▶ [EXERCISE MATERIALS]:
☆ ☆ ☆ ☆

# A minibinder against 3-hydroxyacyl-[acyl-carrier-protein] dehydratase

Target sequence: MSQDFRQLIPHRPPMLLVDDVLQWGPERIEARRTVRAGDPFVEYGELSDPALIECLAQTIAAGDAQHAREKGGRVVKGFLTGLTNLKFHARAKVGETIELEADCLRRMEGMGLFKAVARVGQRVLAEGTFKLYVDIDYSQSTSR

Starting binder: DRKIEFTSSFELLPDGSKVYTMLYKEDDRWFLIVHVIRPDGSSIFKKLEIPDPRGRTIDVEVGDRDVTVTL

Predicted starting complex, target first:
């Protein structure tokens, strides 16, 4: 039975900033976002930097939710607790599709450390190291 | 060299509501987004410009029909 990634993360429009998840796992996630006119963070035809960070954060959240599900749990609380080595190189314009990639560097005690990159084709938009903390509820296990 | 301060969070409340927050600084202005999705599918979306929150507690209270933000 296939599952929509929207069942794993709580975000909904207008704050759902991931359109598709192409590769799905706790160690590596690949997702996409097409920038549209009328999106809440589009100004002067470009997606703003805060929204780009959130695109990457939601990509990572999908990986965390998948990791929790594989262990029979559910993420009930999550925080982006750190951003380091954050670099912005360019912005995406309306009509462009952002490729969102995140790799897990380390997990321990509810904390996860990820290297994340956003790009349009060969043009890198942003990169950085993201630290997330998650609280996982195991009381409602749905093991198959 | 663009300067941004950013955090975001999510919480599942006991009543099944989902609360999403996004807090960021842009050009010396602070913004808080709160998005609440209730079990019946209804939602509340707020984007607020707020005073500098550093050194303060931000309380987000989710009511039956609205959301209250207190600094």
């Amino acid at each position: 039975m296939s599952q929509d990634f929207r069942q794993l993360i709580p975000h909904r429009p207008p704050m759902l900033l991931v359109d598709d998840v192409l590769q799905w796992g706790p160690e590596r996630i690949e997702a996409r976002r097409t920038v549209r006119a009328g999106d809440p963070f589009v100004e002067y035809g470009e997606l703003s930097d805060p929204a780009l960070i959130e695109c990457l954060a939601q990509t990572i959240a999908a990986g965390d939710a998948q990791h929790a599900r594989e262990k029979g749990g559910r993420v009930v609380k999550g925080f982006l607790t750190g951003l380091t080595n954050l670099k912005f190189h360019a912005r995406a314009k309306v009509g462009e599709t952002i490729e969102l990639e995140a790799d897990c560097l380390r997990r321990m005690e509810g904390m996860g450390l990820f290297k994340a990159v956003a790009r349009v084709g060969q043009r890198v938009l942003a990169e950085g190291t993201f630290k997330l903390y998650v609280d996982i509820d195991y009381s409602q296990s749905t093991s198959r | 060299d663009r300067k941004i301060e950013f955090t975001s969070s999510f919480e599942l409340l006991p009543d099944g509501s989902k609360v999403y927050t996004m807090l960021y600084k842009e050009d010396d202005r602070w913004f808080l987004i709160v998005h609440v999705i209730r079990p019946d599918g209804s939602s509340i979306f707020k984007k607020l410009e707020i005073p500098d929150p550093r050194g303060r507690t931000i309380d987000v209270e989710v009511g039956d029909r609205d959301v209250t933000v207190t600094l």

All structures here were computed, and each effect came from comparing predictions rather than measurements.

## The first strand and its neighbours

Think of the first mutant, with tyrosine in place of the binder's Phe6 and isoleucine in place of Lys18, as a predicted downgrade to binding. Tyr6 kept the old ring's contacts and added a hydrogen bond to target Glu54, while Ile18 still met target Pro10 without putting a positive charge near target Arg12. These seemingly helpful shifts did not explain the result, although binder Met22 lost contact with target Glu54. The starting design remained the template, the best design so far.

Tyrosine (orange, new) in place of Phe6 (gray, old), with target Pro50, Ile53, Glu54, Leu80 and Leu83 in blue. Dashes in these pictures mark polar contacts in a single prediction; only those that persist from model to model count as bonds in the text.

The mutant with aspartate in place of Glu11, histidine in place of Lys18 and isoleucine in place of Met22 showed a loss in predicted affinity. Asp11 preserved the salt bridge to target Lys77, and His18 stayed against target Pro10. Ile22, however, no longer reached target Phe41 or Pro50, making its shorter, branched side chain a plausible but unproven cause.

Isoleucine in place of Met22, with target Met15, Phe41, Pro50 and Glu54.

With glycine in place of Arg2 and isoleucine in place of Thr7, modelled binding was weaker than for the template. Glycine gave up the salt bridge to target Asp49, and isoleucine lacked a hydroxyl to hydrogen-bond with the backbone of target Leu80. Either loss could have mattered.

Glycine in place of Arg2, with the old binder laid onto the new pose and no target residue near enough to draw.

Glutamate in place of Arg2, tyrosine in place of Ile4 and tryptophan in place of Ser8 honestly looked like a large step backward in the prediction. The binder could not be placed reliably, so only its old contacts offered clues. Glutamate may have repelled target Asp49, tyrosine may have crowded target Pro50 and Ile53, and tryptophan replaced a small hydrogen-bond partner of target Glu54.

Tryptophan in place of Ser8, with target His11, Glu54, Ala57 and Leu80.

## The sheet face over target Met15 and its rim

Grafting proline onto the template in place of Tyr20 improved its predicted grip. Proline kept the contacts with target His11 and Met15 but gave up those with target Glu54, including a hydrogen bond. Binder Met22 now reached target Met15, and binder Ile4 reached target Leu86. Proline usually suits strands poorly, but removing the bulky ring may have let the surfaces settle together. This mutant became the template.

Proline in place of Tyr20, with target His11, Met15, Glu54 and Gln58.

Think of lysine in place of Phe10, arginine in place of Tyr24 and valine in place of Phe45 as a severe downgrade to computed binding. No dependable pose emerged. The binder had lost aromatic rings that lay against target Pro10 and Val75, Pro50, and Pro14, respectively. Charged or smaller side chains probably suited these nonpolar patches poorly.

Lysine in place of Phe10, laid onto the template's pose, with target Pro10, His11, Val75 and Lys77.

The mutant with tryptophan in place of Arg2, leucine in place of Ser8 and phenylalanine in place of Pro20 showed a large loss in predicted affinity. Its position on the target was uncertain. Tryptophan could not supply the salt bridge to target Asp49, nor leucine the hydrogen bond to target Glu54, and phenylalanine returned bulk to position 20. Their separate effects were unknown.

☆ ☆ ☆ ☆

▶ [WORK TO BE COMPLETED]: All of the material above should be repeated word for word.

▶ [RESPONSE TO THIS EXERCISE]:
# A minibinder against 3-hydroxyacyl-[acyl-carrier-protein] dehydratase

Target sequence: MSQDFRQLIPHRPPMLLVDDVLQWGPERIEARRTVRAGDPFVEYGELSDPALIECLAQTIAAGDAQHAREKGGRVVKGFLTGLTNLKFHARAKVGETIELEADCLRRMEGMGLFKAVARVGQRVLAEGTFKLYVDIDYSQSTSR

Starting binder: DRKIEFTSSFELLPDGSKVYTMLYKEDDRWFLIVHVIRPDGSSIFKKLEIPDPRGRTIDVEVGDRDVTVTL

Predicted starting complex, target first:
């Protein structure tokens, strides 16, 4: 039975900033976002930097939710607790599709450390190291 | 060299509501987004410009029909 990634993360429009998840796992996630006119963070035809960070954060959240599900749990609380080595190189314009990639560097005690990159084709938009903390509820296990 | 301060969070409340927050600084202005999705599918979306929150507690209270933000 296939599952929509929207069942794993709580975000909904207008704050759902991931359109598709192409590769799905706790160690590596690949997702996409097409920038549209009328999106809440589009100004002067470009997606703003805060929204780009959130695109990457939601990509990572999908990986965390998948990791929790594989262990029979559910993420009930999550925080982006750190951003380091954050670099912005360019912005995406309306009509462009952002490729969102995140790799897990380390997990321990509810904390996860990820290297994340956003790009349009060969043009890198942003990169950085993201630290997330998650609280996982195991009381409602749905093991198959 | 663009300067941004950013955090975001999510919480599942006991009543099944989902609360999403996004807090960021842009050009010396602070913004808080709160998005609440209730079990019946209804939602509340707020984007607020707020005073500098550093050194303060931000309380987000989710009511039956609205959301209250207190600094």
């Amino acid at each position: 039975m296939s599952q929509d990634f929207r069942q794993l993360i709580p975000h909904r429009p207008p704050m759902l900033l991931v359109d598709d998840v192409l590769q799905w796992g706790p160690e590596r996630i690949e997702a996409r976002r097409t920038v549209r006119a009328g999106d809440p963070f589009v100004e002067y035809g470009e997606l703003s930097d805060p929204a780009l960070i959130e695109c990457l954060a939601q990509t990572i959240a999908a990986g965390d939710a998948q990791h929790a599900r594989e262990k029979g749990g559910r993420v009930v609380k999550g925080f982006l607790t750190g951003l380091t080595n954050l670099k912005f190189h360019a912005r995406a314009k309306v009509g462009e599709t952002i490729e969102l990639e995140a790799d897990c560097l380390r997990r321990m005690e509810g904390m996860g450390l990820f290297k994340a990159v956003a790009r349009v084709g060969q043009r890198v938009l942003a990169e950085g190291t993201f630290k997330l903390y998650v609280d996982i509820d195991y009381s409602q296990s749905t093991s198959r | 060299d663009r300067k941004i301060e950013f955090t975001s969070s999510f919480e599942l409340l006991p009543d099944g509501s989902k609360v999403y927050t996004m807090l960021y600084k842009e050009d010396d202005r602070w913004f808080l987004i709160v998005h609440v999705i209730r079990p019946d599918g209804s939602s509340i979306f707020k984007k607020l410009e707020i005073p500098d929150p550093r050194g303060r507690t931000i309380d987000v209270e989710v009511g039956d029909r609205d959301v209250t933000v207190t600094l």

All structures here were computed, and each effect came from comparing predictions rather than measurements.

## The first strand and its neighbours

Think of the first mutant, with tyrosine in place of the binder's Phe6 and isoleucine in place of Lys18, as a predicted downgrade to binding. Tyr6 kept the old ring's contacts and added a hydrogen bond to target Glu54, while Ile18 still met target Pro10 without putting a positive charge near target Arg12. These seemingly helpful shifts did not explain the result, although binder Met22 lost contact with target Glu54. The starting design remained the template, the best design so far.

Tyrosine (orange, new) in place of Phe6 (gray, old), with target Pro50, Ile53, Glu54, Leu80 and Leu83 in blue. Dashes in these pictures mark polar contacts in a single prediction; only those that persist from model to model count as bonds in the text.

The mutant with aspartate in place of Glu11, histidine in place of Lys18 and isoleucine in place of Met22 showed a loss in predicted affinity. Asp11 preserved the salt bridge to target Lys77, and His18 stayed against target Pro10. Ile22, however, no longer reached target Phe41 or Pro50, making its shorter, branched side chain a plausible but unproven cause.

Isoleucine in place of Met22, with target Met15, Phe41, Pro50 and Glu54.

With glycine in place of Arg2 and isoleucine in place of Thr7, modelled binding was weaker than for the template. Glycine gave up the salt bridge to target Asp49, and isoleucine lacked a hydroxyl to hydrogen-bond with the backbone of target Leu80. Either loss could have mattered.

Glycine in place of Arg2, with the old binder laid onto the new pose and no target residue near enough to draw.

Glutamate in place of Arg2, tyrosine in place of Ile4 and tryptophan in place of Ser8 honestly looked like a large step backward in the prediction. The binder could not be placed reliably, so only its old contacts offered clues. Glutamate may have repelled target Asp49, tyrosine may have crowded target Pro50 and Ile53, and tryptophan replaced a small hydrogen-bond partner of target Glu54.

Tryptophan in place of Ser8, with target His11, Glu54, Ala57 and Leu80.

## The sheet face over target Met15 and its rim

Grafting proline onto the template in place of Tyr20 improved its predicted grip. Proline kept the contacts with target His11 and Met15 but gave up those with target Glu54, including a hydrogen bond. Binder Met22 now reached target Met15, and binder Ile4 reached target Leu86. Proline usually suits strands poorly, but removing the bulky ring may have let the surfaces settle together. This mutant became the template.

Proline in place of Tyr20, with target His11, Met15, Glu54 and Gln58.

Think of lysine in place of Phe10, arginine in place of Tyr24 and valine in place of Phe45 as a severe downgrade to computed binding. No dependable pose emerged. The binder had lost aromatic rings that lay against target Pro10 and Val75, Pro50, and Pro14, respectively. Charged or smaller side chains probably suited these nonpolar patches poorly.

Lysine in place of Phe10, laid onto the template's pose, with target Pro10, His11, Val75 and Lys77.

The mutant with tryptophan in place of Arg2, leucine in place of Ser8 and phenylalanine in place of Pro20 showed a large loss in predicted affinity. Its position on the target was uncertain. Tryptophan could not supply the salt bridge to target Asp49, nor leucine the hydrogen bond to target Glu54, and phenylalanine returned bulk to position 20. Their separate effects were unknown.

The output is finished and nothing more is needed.